Source data.

——

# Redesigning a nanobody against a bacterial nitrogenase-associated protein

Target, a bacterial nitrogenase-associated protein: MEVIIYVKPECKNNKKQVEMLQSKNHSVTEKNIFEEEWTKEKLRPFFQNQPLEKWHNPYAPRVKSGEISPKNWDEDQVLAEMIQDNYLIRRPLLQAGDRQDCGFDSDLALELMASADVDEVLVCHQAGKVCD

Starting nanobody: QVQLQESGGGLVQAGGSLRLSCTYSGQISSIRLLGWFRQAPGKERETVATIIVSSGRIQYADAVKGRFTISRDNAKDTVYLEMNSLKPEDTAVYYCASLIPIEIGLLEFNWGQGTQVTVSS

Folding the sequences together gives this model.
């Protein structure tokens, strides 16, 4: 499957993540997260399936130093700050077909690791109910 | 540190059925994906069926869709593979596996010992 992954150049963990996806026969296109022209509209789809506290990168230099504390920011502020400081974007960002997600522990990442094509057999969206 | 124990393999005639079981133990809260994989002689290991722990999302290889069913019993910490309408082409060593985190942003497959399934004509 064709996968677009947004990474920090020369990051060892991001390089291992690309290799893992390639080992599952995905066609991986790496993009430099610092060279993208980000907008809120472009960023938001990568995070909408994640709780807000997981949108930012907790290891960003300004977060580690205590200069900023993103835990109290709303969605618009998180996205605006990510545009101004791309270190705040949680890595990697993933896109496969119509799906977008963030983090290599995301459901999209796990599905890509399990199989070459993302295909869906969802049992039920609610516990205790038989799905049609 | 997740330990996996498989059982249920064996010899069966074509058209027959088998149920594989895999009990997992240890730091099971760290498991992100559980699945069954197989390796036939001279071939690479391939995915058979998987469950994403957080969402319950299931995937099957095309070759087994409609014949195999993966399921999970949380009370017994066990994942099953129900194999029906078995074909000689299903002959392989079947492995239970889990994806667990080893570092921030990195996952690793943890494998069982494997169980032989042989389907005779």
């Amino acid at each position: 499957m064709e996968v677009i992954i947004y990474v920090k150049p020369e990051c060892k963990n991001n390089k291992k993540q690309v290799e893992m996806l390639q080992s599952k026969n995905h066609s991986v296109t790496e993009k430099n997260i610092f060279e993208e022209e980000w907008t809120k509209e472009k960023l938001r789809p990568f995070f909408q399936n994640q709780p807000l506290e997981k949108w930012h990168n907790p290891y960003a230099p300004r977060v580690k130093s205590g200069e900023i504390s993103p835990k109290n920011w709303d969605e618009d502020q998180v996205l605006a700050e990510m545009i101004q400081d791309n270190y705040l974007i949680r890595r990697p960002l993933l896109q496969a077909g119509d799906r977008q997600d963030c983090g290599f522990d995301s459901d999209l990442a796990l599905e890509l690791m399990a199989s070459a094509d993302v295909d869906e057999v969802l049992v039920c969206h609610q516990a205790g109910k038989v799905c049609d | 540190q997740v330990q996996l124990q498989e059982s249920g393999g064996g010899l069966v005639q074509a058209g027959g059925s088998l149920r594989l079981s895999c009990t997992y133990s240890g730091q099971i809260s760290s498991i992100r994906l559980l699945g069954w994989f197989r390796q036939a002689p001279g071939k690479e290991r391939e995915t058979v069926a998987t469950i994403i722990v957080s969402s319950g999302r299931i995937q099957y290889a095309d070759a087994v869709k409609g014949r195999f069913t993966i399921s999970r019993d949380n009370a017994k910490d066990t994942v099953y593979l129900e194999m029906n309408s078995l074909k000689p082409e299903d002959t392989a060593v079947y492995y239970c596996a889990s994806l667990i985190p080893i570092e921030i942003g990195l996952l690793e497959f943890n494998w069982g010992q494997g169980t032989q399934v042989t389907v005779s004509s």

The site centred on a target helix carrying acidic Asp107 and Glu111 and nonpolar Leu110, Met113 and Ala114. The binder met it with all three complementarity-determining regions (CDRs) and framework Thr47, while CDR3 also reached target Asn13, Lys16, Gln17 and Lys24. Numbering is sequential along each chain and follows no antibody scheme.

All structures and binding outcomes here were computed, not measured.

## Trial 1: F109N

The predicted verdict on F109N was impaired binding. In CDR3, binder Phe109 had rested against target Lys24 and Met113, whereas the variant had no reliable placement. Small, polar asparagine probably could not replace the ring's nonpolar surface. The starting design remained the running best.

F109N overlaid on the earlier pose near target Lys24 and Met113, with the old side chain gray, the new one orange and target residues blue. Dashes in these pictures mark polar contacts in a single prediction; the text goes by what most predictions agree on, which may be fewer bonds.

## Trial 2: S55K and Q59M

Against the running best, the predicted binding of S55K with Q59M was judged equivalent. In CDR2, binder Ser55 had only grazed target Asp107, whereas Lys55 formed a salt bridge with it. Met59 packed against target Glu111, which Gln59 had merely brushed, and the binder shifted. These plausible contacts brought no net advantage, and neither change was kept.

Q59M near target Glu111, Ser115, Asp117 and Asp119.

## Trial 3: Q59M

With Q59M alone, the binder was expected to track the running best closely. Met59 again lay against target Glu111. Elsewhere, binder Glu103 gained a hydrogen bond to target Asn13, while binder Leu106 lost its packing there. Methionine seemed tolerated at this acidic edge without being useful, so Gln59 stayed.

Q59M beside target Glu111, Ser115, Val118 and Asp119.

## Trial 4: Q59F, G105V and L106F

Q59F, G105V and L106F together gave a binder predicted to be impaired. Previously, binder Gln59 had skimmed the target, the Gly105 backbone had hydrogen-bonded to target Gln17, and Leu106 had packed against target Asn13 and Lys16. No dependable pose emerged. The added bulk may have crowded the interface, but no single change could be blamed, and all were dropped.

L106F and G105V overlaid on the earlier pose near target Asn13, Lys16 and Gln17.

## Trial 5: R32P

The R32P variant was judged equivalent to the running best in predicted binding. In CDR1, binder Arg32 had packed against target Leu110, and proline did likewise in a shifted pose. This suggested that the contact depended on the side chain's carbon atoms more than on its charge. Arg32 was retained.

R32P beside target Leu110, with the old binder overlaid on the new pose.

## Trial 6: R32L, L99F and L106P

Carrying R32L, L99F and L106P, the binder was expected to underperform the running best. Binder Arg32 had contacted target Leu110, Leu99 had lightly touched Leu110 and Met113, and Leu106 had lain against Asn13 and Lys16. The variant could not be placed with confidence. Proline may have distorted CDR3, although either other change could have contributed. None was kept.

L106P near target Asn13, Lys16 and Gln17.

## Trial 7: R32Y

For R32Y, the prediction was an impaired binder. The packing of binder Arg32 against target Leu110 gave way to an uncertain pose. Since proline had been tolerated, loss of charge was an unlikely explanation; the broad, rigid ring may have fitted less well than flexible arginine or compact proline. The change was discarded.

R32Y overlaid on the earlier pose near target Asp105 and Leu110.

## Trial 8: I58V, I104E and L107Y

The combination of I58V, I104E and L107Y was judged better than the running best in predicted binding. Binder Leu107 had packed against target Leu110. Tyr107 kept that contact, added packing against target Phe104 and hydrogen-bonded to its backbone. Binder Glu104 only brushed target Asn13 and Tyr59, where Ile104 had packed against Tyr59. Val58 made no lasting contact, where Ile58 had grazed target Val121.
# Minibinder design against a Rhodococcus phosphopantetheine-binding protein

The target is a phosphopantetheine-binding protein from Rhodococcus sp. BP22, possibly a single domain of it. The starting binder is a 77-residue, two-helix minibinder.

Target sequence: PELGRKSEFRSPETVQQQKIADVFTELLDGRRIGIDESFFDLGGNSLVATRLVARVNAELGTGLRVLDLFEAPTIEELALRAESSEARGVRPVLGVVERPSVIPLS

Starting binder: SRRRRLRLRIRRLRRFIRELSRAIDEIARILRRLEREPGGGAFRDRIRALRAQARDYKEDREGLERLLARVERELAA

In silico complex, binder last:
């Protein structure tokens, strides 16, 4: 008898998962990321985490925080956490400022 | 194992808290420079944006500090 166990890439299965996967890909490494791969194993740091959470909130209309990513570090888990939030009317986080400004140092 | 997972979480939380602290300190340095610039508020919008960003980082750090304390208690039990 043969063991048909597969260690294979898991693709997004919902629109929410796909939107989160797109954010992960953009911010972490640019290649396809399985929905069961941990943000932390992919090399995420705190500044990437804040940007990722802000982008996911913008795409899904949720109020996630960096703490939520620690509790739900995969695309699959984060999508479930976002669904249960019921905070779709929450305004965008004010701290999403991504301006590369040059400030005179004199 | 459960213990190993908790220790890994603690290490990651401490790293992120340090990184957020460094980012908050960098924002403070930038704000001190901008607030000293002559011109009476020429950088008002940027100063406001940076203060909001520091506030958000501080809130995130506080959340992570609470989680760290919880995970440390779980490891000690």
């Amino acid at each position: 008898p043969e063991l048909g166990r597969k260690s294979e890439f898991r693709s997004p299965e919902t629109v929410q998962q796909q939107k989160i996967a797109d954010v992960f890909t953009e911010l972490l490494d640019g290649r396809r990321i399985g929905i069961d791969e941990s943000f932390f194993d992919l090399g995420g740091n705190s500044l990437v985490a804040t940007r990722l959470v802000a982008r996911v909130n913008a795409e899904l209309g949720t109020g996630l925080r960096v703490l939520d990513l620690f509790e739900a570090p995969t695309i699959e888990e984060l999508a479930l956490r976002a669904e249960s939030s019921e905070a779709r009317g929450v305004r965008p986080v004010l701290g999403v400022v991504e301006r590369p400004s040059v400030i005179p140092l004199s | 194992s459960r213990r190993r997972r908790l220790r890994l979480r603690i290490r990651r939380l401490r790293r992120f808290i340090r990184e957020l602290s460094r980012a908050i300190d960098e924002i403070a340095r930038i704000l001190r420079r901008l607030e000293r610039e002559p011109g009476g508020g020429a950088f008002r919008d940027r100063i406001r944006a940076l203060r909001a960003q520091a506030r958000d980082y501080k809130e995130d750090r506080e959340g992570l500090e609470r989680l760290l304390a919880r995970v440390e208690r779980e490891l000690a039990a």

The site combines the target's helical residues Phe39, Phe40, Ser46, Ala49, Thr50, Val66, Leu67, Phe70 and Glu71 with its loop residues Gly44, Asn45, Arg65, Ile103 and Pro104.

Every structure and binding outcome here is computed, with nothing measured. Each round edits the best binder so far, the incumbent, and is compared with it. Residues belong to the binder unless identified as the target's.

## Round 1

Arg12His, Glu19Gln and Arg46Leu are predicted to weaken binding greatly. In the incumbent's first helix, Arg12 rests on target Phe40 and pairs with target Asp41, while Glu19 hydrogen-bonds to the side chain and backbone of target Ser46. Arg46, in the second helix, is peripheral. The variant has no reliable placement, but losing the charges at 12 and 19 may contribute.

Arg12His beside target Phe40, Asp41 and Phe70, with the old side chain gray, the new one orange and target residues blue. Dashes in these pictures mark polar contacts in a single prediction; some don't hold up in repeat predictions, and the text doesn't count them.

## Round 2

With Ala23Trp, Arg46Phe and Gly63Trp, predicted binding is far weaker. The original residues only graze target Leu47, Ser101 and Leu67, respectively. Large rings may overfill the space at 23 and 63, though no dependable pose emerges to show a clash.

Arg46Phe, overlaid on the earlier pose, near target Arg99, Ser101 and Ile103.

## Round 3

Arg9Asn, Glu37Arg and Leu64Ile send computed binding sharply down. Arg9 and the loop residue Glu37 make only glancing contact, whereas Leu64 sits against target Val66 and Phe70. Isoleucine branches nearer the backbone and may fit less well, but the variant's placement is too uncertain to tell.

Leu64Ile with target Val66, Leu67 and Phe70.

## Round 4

——

WHAT YOU SHOULD DO.
Within the data, how many lines hold "earlier"? Respond with only the number.

RESPONSE BOX.
4